= George Miyasaki =

American painter (1935–2013)

Green Landscape by George Miyasaki, 1957, oil on canvas, Honolulu Museum of Art

Red 48 by George Miyasaki, 1963

George Joji Miyasaki (1935–2013), was an American painter and printmaker, active in the abstract expressionist movement.

== Early life and education ==
George Joji Miyasaki was born in 1935 in Kalopa, Hawaii, and spent part of his childhood in a Japanese internment camp. He moved to California in 1953.

He received a B.F.A. degree and a B.A.Ed. degree from the California College of the Arts in 1957, and an M.F.A. degree from the same institution in 1958, studying under Richard Diebenkorn and Nathan Oliveira.

== Career ==
After teaching at the California College of the Arts, and Stanford University, he was appointed a full professor at the University of California, Berkeley in 1964. By 1958, he was experimenting with methods and materials, producing what appeared to be the first color lithographs by a West Coast Abstract Expressionist that were widely shown. They were included in 13 exhibitions in 1958 alone. In 1960, Willem de Kooning visited Miyasaki's studio to try his hand at lithography. De Kooning, with the help of Miyasaki and Nathan Oliveira, created at least two abstract lithographs.

Miyasaki's paintings and lithographs from the 1950s, such as Green Landscape, in the collection of the Honolulu Museum of Art, are typical of abstract expressionism.
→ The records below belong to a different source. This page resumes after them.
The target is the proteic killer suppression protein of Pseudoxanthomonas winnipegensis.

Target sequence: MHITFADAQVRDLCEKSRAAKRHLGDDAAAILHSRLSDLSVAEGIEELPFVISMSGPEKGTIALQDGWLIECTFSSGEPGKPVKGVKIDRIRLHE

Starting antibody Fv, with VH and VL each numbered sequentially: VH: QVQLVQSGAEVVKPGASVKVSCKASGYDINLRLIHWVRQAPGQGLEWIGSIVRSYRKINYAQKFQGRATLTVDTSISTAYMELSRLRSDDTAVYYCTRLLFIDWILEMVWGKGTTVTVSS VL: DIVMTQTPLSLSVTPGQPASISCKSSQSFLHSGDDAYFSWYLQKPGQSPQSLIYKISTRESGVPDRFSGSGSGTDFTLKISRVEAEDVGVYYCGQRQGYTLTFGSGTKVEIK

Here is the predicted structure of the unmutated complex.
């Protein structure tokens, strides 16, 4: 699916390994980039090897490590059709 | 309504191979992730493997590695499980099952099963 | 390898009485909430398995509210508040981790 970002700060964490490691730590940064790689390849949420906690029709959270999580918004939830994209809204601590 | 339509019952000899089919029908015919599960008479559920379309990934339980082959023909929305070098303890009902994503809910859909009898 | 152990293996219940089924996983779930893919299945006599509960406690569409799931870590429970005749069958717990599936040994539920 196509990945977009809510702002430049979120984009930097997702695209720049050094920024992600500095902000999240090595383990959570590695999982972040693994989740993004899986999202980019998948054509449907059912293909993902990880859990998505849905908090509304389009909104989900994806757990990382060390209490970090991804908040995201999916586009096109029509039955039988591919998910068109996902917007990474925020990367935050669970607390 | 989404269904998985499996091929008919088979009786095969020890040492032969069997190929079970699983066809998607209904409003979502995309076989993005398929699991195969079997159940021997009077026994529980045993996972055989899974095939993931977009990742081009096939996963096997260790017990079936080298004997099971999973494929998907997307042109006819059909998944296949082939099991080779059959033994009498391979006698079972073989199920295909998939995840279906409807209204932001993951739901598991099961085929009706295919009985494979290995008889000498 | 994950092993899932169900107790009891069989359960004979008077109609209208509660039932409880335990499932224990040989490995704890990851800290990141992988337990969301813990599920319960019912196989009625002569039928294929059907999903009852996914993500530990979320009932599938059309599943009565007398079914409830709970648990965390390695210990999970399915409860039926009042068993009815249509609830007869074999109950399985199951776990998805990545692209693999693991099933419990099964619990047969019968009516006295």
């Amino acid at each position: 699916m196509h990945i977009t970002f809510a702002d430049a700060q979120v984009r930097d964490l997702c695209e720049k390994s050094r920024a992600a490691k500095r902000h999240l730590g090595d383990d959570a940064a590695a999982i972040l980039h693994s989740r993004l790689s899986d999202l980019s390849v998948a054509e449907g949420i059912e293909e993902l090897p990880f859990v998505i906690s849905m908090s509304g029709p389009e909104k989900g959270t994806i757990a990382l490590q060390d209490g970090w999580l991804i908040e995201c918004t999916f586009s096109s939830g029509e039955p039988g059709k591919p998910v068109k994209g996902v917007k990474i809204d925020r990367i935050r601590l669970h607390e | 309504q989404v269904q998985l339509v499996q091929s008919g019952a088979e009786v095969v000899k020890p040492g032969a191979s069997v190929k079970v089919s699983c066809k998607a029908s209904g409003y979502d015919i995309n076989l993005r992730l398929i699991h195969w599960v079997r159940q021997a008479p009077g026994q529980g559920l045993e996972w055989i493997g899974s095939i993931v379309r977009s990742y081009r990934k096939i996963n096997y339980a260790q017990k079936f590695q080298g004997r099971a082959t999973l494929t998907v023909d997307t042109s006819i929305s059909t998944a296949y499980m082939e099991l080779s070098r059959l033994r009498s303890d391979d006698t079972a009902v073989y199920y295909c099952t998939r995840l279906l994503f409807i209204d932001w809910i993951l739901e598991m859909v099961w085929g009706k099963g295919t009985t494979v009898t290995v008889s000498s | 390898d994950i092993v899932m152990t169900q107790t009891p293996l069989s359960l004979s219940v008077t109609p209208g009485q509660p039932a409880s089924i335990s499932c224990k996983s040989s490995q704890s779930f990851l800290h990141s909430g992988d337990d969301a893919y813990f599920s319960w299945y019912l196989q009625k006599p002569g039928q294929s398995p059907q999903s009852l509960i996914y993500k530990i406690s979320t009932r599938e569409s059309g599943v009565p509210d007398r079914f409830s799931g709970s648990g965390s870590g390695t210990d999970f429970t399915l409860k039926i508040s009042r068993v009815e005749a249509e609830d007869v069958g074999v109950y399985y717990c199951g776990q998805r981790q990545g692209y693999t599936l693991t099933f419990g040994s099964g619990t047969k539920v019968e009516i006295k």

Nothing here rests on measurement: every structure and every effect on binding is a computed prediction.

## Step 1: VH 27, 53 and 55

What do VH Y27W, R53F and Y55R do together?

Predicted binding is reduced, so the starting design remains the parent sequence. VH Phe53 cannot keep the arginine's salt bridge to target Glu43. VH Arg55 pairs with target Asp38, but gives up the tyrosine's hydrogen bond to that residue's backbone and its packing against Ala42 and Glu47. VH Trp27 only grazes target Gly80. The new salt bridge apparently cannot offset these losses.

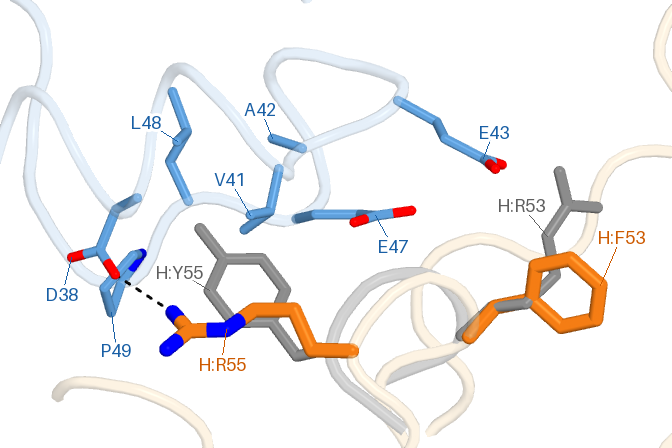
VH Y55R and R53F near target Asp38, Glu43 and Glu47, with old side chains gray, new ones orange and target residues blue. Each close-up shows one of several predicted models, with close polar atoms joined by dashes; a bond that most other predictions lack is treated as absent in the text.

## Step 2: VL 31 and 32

In the 1960s, his work began to incorporate well defined forms, an example of which is Red Eye from 1963. "Miyasaki's paintings radiate an expressionistic intensity derived not from the discordant drips and splashes of the spontaneous Ab Ex encounter, but from a meticulous compositional strategy that uses subtle juxtapositions of color and line to achieve an overall sense of resolution and harmony." In his later Magnolia Editions collagraphs, the "muscular and delicate elements" showed that the West Coast strain of Abstract Expressionism to be every bit as vital and impressive as its New York counterpart," according to Bay Area writer Nick Stone.

His work is included in the collections of The Art Institute of Chicago, the British Museum (London), the Brooklyn Museum, the Honolulu Museum of Art the Metropolitan Museum of Art, the Museum of Fine Arts, Boston, the Museum of Modern Art (New York City), the National Gallery of Art (Washington, D.C), the Philadelphia Museum of Art, the San Francisco Museum of Modern Art, and the Whitney Museum of American Art (New York City).